Decapitated and crucified bodies remained hanging on poles or from lanterns for days. The offensive of Syrian Democratic Forces (Fsd) continues in the "capital" of the Caliphate. Currently, jihadists still control 10% of the territory, including the main hospital and the stadium. The structure is used as prison and weapon storage. Highly symbolic victory for coalition.
Damascus (AsiaNews / Agencies) - US-backed Arab-Kurdish forces are locked in the final battle against Islamic State militias (IS, formerly Isis) for the conquest of Raqqa, long considered the capital of the "Caliphate" in Syria. In the context of the offensive, troops have wrested the infamous public square where extremists executed people by crucifixion and decapitation. Official sources of the coalition report that the fall of the city "is a matter of days".
Mustafa Bali, the spokesman for the Syrian Democratic Forces (FDS), points out that clashes in Al-Naim Square (Paradise Square) had been ongoing since October 15th, with jihadist militias engaged in an attempt to repel the offensive. The provisional toll speaks of nine ISIS fighters and 12 others killed who surrendered after handing over control of the area. For many, this is the "crucial" moment of the operation "Wrath of the Euphrates".

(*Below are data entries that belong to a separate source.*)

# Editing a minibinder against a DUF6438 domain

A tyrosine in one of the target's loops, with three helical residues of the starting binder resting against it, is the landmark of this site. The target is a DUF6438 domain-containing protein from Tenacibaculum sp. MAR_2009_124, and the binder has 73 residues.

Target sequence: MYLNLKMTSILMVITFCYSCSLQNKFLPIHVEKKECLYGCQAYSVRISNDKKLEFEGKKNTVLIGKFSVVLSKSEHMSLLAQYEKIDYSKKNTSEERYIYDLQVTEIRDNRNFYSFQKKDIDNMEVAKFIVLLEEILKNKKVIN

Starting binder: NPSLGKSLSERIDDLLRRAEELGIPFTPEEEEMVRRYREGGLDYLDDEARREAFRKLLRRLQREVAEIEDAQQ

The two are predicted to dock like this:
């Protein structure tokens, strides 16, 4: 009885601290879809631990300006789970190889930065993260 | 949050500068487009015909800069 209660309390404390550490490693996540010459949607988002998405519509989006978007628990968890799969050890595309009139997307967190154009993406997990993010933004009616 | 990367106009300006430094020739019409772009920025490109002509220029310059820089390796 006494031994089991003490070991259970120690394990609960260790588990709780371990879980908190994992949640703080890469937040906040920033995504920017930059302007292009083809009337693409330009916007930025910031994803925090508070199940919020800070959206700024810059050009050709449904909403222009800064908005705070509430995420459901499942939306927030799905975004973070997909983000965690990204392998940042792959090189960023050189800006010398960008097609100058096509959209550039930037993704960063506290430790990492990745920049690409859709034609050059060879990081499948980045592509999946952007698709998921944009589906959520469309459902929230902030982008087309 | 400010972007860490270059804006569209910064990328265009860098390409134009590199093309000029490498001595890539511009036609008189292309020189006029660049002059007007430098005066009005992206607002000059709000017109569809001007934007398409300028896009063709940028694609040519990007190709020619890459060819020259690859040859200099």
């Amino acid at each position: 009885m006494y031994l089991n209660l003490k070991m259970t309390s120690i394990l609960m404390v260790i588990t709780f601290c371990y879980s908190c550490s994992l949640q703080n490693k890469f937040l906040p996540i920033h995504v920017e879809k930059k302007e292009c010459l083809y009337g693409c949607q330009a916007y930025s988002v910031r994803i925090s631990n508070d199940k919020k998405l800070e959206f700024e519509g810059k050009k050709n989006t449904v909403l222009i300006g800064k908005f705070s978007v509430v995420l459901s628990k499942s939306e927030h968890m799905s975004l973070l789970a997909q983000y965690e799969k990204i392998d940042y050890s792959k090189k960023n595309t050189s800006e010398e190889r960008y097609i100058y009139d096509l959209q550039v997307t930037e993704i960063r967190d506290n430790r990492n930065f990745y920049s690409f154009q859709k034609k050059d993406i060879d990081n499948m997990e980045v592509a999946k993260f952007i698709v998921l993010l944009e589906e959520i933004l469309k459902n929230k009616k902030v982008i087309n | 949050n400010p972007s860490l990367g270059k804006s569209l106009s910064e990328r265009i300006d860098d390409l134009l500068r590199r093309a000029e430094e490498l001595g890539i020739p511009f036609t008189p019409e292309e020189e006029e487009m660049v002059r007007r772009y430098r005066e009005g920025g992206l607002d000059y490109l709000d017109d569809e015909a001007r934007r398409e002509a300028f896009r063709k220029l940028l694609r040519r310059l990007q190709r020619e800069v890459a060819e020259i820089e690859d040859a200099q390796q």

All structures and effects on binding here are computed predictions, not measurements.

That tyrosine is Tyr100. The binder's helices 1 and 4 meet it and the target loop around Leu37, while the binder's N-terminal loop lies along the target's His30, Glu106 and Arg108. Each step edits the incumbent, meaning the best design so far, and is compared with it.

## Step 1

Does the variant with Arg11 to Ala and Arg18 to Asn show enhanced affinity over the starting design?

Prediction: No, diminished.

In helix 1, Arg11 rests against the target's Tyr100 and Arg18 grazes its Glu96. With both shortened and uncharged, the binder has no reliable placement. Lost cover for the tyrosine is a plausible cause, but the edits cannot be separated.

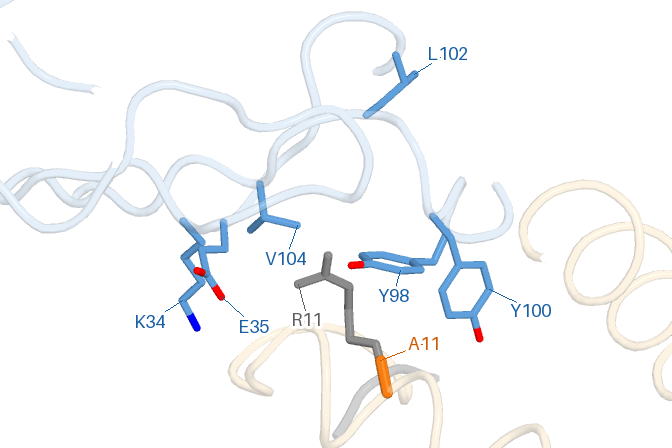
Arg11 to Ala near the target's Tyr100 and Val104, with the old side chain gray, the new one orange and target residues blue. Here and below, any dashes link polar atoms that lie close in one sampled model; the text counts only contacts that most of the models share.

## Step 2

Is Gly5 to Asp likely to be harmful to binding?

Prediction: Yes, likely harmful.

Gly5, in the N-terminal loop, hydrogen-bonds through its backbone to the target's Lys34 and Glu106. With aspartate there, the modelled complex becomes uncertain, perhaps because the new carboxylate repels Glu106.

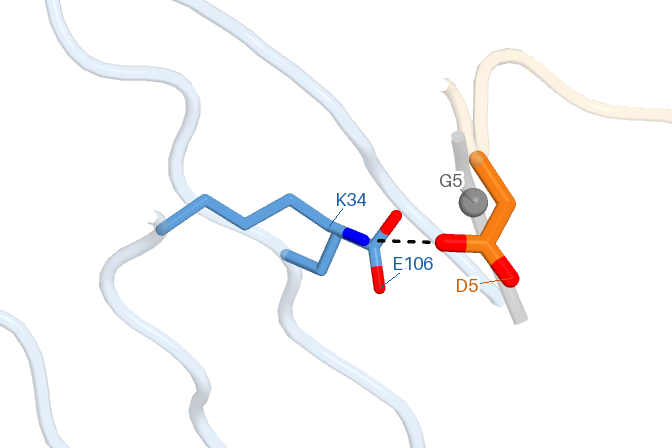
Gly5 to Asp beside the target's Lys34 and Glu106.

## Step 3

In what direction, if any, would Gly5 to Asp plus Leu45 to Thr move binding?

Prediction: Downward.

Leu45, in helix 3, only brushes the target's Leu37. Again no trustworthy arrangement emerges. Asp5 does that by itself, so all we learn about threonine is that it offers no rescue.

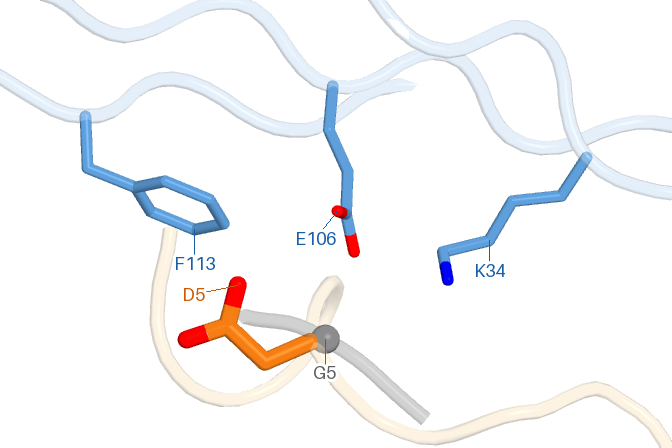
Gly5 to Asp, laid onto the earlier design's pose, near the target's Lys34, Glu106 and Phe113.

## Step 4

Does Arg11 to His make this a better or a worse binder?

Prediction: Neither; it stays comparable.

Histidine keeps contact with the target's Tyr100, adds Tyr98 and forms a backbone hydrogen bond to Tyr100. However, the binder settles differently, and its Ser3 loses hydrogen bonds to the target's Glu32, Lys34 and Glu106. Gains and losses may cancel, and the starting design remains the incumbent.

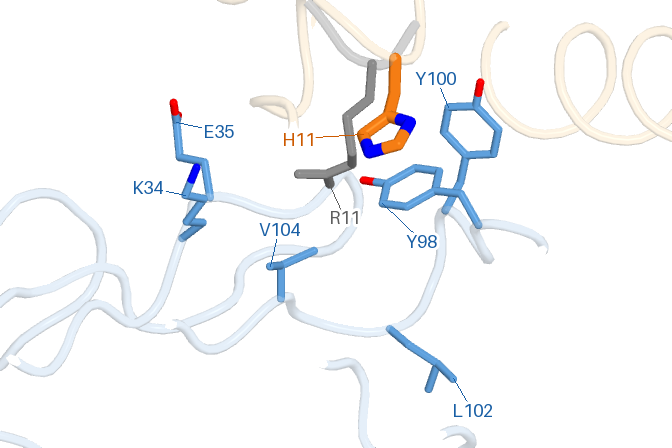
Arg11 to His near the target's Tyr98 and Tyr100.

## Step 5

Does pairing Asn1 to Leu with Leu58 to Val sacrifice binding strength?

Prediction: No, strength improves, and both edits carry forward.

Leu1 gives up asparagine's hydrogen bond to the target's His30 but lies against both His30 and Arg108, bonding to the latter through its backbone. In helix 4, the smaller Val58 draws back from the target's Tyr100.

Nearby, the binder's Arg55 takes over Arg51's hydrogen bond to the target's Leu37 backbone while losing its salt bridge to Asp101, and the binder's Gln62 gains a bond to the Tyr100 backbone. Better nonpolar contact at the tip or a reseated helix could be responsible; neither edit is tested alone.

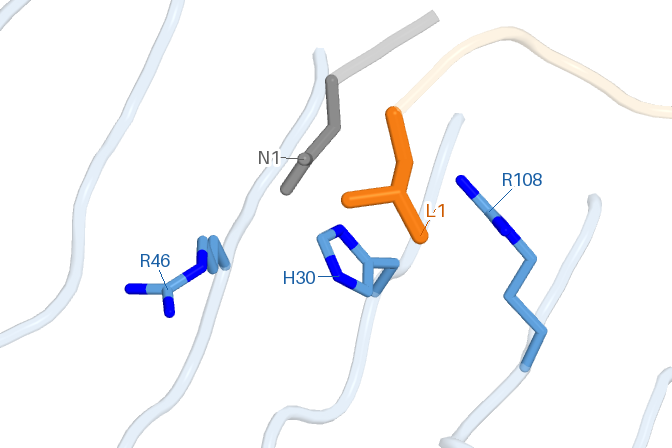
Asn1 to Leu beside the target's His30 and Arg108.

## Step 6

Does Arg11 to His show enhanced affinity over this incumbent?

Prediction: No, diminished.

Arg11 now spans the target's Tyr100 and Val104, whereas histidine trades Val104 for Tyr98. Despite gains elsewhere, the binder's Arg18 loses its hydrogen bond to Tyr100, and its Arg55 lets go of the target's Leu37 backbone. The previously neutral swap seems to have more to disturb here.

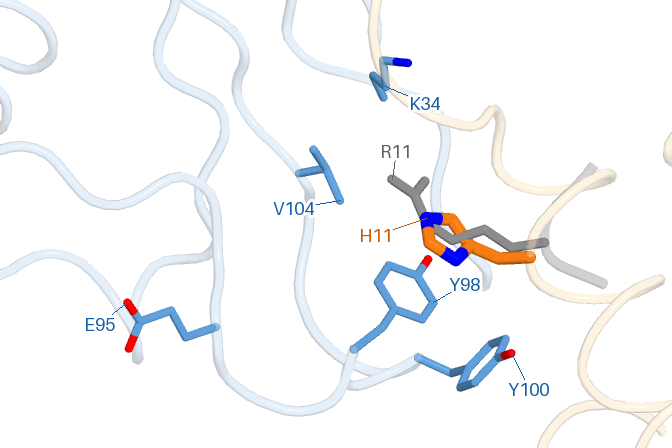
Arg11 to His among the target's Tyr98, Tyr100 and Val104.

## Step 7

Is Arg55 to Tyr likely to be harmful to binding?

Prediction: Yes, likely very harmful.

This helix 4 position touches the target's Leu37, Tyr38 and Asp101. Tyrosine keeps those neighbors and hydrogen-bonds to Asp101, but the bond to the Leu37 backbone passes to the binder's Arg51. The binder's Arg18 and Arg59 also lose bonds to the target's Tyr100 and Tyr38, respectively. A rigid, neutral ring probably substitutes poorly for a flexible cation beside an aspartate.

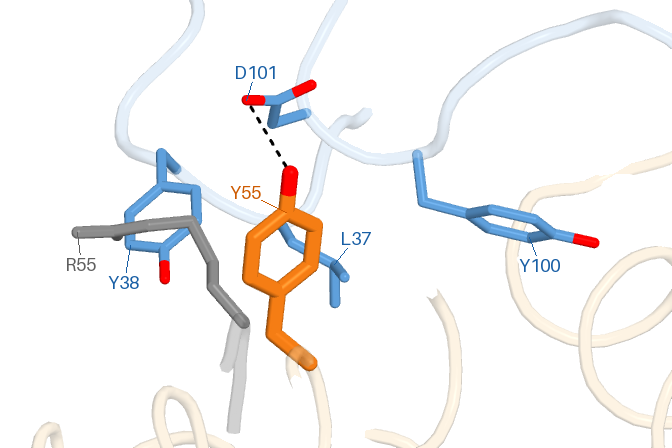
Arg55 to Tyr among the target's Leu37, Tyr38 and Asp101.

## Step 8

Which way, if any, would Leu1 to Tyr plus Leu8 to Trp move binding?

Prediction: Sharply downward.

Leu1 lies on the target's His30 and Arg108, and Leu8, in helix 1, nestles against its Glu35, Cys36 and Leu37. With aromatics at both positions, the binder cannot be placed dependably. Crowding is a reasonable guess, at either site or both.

Paradise Square has long been the symbol of the reign of jihadist terror. After proclaiming the "Caliphate" in Raqqa, militants used the central square as the scene of their macabre executions, forcing the same population to assist through public announcements on megaphones and loud speakers.

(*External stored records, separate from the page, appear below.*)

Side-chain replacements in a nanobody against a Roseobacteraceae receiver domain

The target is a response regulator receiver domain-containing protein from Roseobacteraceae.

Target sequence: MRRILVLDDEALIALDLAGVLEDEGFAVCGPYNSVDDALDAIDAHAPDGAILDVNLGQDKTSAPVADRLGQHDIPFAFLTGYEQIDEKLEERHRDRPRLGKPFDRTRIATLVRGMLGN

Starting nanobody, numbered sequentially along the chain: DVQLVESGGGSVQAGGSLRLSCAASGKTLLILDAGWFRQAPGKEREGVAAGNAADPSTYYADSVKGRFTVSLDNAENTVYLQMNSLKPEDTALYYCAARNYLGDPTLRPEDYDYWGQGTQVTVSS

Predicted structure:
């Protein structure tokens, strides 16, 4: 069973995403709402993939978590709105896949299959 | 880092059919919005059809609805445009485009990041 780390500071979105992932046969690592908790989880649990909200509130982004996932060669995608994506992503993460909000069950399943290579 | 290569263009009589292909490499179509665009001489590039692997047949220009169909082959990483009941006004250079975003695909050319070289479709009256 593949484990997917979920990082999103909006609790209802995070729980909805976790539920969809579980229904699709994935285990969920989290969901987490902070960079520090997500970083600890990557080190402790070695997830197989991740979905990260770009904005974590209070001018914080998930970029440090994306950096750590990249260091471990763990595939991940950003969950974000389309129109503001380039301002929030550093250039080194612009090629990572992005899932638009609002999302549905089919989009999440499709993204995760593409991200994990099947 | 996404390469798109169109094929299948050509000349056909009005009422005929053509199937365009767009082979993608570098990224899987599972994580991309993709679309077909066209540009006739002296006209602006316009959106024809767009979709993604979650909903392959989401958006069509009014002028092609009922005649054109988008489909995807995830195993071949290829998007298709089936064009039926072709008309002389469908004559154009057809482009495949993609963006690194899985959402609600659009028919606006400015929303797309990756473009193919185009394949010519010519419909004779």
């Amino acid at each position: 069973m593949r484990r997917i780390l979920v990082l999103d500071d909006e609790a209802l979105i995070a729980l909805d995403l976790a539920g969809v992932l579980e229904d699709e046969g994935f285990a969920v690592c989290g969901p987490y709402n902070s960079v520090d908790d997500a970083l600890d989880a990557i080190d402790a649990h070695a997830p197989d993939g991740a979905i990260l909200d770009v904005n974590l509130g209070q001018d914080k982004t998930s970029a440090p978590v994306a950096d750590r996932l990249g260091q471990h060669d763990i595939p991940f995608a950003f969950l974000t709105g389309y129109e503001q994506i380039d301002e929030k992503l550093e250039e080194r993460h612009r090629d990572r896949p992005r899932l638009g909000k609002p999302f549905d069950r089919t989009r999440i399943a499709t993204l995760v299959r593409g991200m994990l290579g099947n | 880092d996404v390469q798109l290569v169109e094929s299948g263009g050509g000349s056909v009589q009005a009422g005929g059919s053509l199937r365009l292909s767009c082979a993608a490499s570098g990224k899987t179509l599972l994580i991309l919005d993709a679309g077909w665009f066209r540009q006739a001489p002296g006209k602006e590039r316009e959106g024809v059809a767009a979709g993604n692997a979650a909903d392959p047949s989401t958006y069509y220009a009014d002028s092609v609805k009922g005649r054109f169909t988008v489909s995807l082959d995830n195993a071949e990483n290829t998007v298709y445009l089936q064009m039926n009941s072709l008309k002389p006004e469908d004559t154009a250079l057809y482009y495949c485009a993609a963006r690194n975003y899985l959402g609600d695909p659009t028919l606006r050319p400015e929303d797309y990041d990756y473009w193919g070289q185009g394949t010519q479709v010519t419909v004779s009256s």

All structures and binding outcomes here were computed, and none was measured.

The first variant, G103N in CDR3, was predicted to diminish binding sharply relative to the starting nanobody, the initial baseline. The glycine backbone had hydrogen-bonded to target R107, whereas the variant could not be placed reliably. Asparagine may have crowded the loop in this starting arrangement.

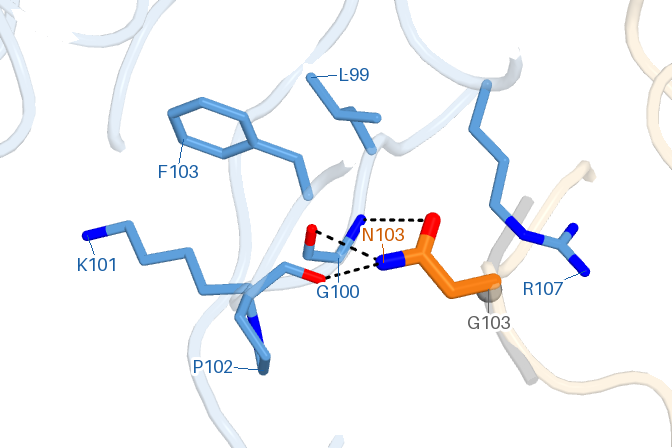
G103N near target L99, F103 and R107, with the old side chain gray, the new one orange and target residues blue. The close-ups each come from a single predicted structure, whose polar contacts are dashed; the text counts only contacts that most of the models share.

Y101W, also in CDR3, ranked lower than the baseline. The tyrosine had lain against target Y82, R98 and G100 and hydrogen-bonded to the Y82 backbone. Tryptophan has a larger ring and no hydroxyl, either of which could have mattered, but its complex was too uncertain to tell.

Decapitated bodies and crucified corpses were left hanging for days in the area, on posts and lanterns. Each body bore a sign announcing their "crime". Often, among these so-called crimes was smoking, attending a ball game, or listening to music.
A high-ranking Kurdish commander points out that so far, the FDS troops have not yet completed a comprehensive survey in the area to see what has remained of the jihadist madness. However, he speaks of "symbolic" capture because it "breaks" their dreams of conquest and has "driven them out of the heart of their kingdom."
At present Isis still controls about 10% of Raqqa, including the main hospital and the stadium, which is not far from the square. The sports facility is still be used by the remaining militiamen - 275 in all, according to the latest information - as a prison and arms depot.
Local activists and witnesses report that militants who have been surrendered have been locked in prisons controlled by Arab-Kurdish forces in the nearby town Tabqa. They are first questioned, then postponed to trial. Many of the jihadists still at large and committed to fighting are believed to be foreigners. According to the Syrian Observatory for Human Rights, these include the "mastermind" of the attacks in France that have caused dozens of deaths and injuries, a French (or Belgian) citizen of North African origin.